The degree of discomfort that both of the mages felt, and expressed in their shared glance at one another, unsettled Rassulf more than anything else. Even after the disaster with Carpathish, Kio had not been so nervously withdrawn.

“Could you use it as a sort of shield?" Dr. Toth asked. “I heard that an alembic and its reservoir has nearly unlimited potential to store energy. Couldn't you absorb enough of it to protect yourself from the rest?"

“No. If it were magma, or a blizzard, perhaps." The snow leopardess was clearly taxing herself to even consider what he had said. “But the End of the World is pure chaos. Its behavior is completely unpredictable."

“Maybe someone with one of those things can overcome that."

No, Dr. Toth," she insisted heatedly. “You think that the chaos storm can be harnessed in some way — it cannot!
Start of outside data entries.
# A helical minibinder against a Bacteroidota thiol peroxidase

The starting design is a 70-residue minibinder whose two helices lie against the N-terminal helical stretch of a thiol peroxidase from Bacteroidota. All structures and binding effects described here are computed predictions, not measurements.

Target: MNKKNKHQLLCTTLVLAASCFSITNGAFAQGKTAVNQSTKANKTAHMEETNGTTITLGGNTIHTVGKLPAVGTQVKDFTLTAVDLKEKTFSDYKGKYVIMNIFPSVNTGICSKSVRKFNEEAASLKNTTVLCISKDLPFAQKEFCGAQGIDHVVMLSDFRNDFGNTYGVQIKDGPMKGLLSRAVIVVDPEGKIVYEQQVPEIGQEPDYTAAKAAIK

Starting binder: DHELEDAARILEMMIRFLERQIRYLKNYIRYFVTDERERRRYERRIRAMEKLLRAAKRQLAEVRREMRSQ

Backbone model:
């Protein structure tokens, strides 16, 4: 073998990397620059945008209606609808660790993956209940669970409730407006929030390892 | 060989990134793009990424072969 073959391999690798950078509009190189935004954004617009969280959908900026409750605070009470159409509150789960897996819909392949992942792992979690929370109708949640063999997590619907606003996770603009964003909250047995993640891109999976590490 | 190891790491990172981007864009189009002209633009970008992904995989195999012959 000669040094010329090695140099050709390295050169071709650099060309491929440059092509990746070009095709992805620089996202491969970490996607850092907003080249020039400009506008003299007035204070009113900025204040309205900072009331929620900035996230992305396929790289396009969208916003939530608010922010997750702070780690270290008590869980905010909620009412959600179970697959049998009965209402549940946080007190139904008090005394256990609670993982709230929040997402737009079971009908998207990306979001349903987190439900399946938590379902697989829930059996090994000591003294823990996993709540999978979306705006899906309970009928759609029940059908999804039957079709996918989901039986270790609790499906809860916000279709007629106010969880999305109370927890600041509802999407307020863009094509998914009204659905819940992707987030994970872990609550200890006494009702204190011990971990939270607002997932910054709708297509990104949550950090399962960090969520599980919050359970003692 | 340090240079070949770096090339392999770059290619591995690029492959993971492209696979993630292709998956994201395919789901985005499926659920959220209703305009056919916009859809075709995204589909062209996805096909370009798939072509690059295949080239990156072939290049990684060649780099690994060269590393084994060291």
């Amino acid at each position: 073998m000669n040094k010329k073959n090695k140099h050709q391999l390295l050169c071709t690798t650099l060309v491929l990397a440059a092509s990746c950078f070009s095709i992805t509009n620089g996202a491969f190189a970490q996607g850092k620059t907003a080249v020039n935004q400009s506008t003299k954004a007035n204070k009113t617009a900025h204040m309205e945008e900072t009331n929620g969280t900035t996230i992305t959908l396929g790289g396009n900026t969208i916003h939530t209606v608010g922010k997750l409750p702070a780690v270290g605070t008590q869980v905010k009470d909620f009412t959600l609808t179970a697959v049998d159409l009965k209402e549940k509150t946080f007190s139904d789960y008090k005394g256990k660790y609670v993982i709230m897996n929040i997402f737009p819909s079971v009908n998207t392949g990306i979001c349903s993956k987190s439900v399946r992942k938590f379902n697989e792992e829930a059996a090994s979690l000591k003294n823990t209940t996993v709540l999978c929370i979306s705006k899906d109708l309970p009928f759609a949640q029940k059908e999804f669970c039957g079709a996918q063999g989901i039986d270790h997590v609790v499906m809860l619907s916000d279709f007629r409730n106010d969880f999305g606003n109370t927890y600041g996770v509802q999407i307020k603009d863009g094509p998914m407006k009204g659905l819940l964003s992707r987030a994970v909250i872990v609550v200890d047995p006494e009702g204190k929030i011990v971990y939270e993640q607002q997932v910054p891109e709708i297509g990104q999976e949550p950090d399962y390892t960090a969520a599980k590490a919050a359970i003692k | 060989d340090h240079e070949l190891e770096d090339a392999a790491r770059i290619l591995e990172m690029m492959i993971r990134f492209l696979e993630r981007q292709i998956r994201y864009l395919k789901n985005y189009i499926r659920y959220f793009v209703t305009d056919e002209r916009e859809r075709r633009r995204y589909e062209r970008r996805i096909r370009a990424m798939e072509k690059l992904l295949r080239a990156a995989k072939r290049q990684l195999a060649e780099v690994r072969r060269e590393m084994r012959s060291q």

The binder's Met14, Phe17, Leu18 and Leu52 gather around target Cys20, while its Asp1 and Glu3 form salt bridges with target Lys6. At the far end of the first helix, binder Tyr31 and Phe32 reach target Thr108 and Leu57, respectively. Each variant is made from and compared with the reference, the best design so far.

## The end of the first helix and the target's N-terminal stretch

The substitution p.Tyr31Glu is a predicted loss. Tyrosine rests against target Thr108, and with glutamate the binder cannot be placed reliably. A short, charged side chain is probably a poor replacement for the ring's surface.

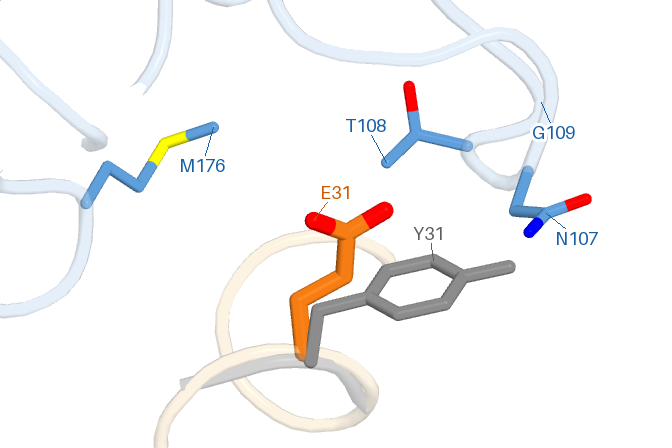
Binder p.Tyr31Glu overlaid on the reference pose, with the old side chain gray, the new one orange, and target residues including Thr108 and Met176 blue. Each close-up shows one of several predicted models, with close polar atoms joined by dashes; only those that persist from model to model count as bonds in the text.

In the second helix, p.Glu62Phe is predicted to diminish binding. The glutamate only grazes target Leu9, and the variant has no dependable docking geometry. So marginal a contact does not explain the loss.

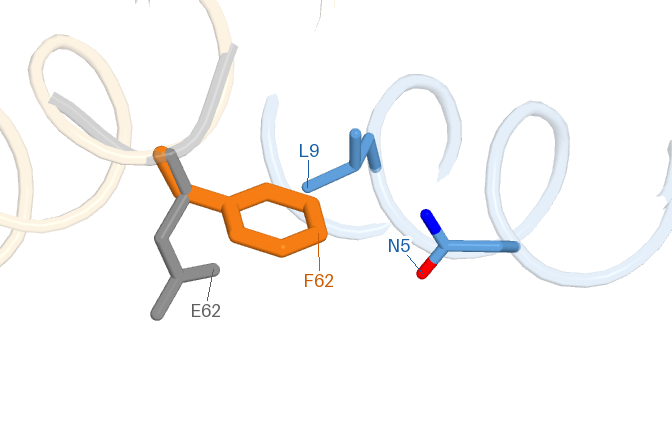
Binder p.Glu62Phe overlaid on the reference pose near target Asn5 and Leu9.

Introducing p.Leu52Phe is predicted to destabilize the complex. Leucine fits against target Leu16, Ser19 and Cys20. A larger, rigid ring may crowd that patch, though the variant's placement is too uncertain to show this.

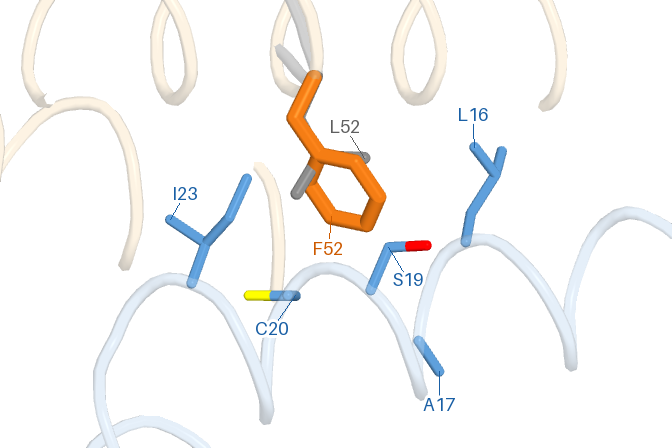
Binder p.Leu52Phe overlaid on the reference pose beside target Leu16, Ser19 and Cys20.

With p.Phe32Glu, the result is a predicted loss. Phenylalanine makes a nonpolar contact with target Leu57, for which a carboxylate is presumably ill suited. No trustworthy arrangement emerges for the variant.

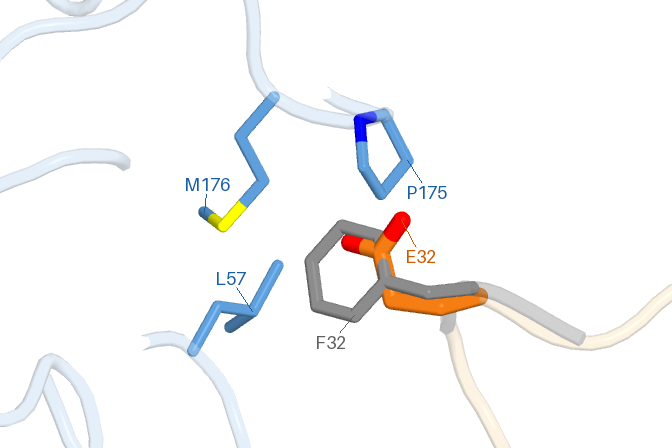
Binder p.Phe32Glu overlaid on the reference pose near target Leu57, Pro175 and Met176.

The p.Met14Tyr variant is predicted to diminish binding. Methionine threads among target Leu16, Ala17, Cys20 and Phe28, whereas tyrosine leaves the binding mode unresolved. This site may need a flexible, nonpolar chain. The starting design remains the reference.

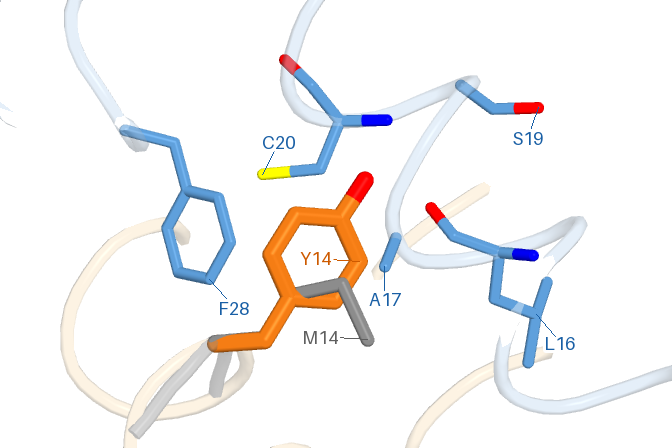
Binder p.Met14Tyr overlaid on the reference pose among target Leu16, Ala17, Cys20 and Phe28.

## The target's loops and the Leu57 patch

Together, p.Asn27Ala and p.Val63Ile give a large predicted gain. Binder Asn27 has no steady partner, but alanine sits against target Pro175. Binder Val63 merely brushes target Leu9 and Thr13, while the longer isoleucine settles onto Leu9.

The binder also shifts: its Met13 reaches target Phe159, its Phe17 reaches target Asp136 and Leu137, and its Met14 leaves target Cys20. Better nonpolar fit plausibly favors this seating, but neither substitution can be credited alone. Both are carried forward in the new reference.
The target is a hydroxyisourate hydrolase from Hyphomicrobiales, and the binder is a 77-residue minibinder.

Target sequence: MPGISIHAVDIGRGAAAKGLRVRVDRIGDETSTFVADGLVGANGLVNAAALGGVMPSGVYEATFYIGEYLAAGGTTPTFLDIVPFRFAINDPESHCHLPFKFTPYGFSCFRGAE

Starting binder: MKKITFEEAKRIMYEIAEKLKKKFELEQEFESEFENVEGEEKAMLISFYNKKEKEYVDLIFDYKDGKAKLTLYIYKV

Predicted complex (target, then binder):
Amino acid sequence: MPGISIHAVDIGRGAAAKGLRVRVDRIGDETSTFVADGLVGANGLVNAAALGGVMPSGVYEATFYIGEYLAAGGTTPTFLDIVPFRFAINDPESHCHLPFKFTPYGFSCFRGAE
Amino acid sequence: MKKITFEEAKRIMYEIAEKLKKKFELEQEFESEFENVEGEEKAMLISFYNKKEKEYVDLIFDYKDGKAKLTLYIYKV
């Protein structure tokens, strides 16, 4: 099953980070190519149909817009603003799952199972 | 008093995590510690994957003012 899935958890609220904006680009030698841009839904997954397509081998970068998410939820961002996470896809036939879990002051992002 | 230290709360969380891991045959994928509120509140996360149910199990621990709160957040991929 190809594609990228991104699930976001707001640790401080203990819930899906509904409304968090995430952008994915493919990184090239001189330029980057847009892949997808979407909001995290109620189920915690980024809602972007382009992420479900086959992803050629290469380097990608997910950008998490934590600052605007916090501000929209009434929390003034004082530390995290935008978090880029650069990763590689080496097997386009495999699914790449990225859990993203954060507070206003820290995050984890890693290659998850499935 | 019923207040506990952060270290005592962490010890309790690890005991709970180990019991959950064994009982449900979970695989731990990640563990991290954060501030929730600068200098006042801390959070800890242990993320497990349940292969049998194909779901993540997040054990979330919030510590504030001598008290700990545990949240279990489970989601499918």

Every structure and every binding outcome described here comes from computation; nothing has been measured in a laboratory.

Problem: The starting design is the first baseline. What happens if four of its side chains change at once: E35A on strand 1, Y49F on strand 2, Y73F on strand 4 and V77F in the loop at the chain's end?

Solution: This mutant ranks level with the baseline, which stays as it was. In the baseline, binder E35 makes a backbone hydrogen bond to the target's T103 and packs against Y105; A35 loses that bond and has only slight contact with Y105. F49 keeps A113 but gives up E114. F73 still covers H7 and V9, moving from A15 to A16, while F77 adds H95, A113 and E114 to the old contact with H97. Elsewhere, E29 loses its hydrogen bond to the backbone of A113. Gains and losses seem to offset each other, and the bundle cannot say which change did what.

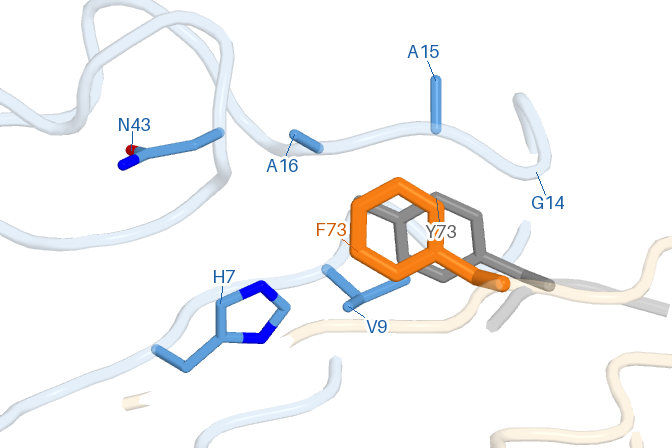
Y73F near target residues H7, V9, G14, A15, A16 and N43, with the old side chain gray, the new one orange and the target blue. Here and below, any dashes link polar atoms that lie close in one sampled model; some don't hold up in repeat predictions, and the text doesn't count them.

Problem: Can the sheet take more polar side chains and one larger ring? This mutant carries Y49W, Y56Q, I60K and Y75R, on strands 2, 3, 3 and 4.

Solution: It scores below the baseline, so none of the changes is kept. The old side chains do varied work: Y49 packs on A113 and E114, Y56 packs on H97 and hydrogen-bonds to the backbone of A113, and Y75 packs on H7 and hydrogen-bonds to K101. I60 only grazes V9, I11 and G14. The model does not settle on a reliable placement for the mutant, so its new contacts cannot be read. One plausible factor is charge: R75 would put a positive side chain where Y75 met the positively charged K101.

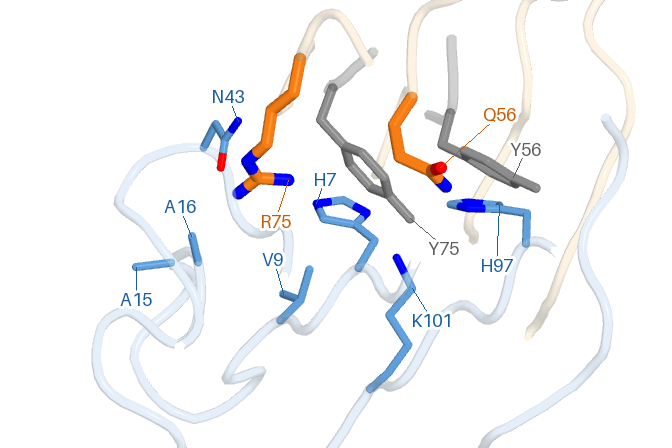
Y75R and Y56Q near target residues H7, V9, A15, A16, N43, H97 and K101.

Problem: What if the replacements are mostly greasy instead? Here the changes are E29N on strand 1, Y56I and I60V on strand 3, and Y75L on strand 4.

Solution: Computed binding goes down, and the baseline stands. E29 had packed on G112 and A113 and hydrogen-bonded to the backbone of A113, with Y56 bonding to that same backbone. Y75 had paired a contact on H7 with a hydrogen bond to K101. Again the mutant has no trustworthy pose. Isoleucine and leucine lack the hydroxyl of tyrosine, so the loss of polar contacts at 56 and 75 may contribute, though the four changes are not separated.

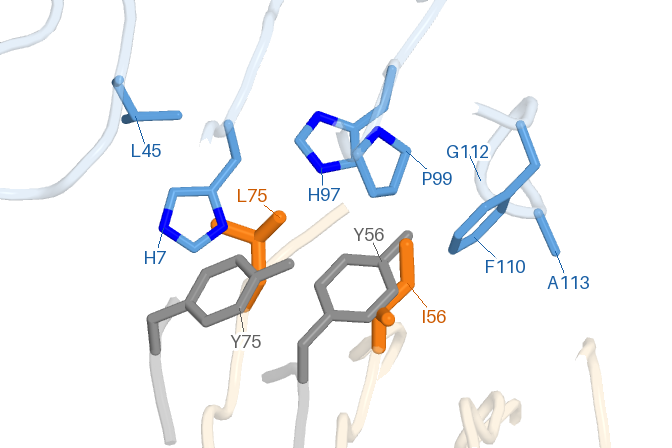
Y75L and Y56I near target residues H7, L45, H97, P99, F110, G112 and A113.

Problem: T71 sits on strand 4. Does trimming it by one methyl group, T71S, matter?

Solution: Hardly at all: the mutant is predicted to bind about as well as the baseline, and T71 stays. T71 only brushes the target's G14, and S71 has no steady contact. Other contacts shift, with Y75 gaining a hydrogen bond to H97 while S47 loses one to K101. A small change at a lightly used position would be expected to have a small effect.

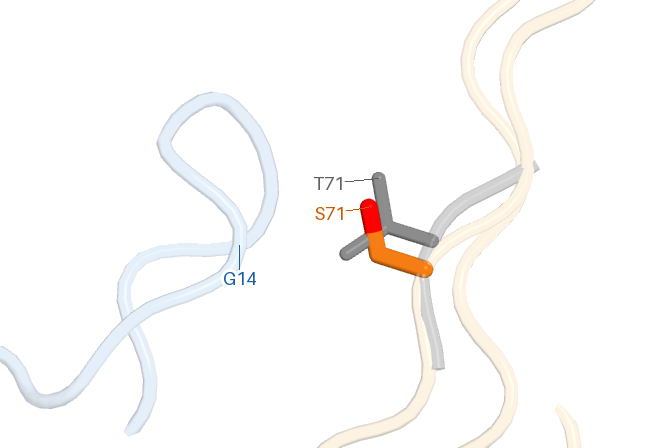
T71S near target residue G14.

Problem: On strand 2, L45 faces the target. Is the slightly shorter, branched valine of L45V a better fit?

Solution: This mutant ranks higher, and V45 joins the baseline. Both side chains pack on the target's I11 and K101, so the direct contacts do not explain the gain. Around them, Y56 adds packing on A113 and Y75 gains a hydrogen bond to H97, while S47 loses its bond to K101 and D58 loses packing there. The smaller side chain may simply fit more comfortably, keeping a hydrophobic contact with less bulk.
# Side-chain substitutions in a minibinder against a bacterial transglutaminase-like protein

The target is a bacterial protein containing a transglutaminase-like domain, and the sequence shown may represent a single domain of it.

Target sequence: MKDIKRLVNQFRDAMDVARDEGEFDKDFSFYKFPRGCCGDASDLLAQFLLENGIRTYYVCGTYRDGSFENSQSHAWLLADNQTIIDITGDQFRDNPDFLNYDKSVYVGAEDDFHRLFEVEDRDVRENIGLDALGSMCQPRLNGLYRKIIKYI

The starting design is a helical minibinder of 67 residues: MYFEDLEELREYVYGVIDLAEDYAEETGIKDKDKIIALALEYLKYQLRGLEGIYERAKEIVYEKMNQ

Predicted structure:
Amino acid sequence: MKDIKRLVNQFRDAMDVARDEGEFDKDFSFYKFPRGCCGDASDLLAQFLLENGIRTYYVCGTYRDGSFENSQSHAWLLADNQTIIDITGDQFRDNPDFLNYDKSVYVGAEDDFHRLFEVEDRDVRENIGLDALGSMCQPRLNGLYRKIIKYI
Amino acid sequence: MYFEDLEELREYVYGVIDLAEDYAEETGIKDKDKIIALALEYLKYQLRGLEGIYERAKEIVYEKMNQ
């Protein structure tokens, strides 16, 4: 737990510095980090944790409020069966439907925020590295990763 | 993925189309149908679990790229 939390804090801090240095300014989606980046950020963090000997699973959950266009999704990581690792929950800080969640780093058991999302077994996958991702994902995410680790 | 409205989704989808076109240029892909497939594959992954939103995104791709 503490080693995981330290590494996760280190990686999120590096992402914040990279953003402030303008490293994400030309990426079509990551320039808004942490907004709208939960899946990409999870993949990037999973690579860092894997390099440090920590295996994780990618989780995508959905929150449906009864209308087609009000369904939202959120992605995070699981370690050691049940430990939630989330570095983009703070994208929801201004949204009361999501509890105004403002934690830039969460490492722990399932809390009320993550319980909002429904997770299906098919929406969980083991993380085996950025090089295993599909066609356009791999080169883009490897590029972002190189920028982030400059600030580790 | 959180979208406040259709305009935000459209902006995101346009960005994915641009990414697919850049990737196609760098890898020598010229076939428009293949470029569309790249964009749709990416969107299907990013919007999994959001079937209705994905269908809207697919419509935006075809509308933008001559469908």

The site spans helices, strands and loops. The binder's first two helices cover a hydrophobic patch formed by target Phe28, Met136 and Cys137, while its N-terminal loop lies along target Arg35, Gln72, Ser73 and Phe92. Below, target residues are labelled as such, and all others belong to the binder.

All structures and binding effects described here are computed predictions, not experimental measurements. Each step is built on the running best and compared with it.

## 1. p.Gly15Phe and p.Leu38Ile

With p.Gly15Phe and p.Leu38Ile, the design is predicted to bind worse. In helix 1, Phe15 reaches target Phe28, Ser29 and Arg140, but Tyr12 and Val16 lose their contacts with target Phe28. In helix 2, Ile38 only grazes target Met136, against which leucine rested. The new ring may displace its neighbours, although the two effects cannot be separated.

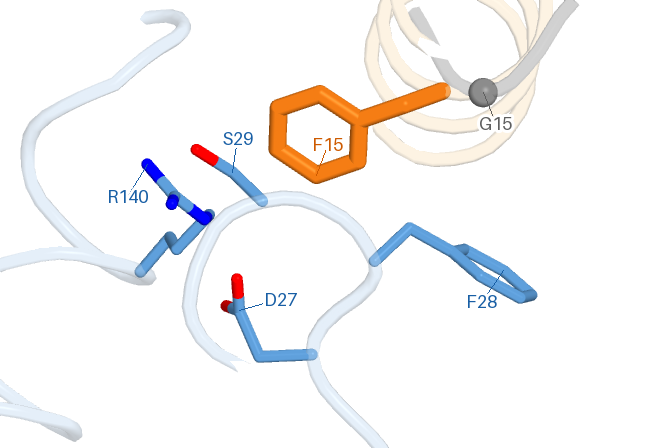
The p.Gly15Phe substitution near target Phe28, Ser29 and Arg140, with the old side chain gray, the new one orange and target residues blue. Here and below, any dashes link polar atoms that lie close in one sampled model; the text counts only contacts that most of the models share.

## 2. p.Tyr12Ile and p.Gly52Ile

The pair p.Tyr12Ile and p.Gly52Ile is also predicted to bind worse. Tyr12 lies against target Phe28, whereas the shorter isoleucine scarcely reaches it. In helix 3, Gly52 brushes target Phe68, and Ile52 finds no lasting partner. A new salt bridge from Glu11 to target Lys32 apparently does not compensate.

And with — with… with…"

Quivering, she fell silent. To Rassulf's shock, the badger's reaction was not to chide her, or call her names. Instead he put an arm around her, both steadying and gently hugging the mountain feline. “Alright, alright."

Exigent circumstances forced Rassulf to swallow his surprise. “Miss Kaszul?"

“The question cannot be answered. You may as well ask how a torch could be brightened by bringing the sun down to earth — the torch would cease to matter."

The hour was up before they had made any progress. Rassulf settled on a direct approach with the admiral. “Our notes will not help you, I fear, Admiral Betkosh. The risk is too great to make the attempt. All I can do is ask you to turn back."

“Nonsense!"

“I know you have an ancient artifact with you — a wailing stone. That's what you're planning to use." He hoped that revealing their knowledge might reinforce the seriousness of his objection.

Instead, Betkosh straightened up with pride. “The emperor himself gifted it to me. It is the most precious gem in all of the Dominion, and he said that my quest is its destiny. So don't tell me what risk is too great. I've seen what they can overcome."

“If you try to —"

“If you try to stop me, dog, you'll be the first demonstration. Now, will you shut your muzzle or do you intend to waste more of my time? The day wanes already, and yet you ramble on in affairs you do not even comprehend — what shall it be?"

He did not know what else to do; what else to say. Betkosh snorted at the silence, shook his head, and ordered his oarsmen to take them back to the Bachbat Vaz. At the last moment, Betkosh turned to look over his shoulder, and sneer:

“Watch and learn, dog. Watch, and learn."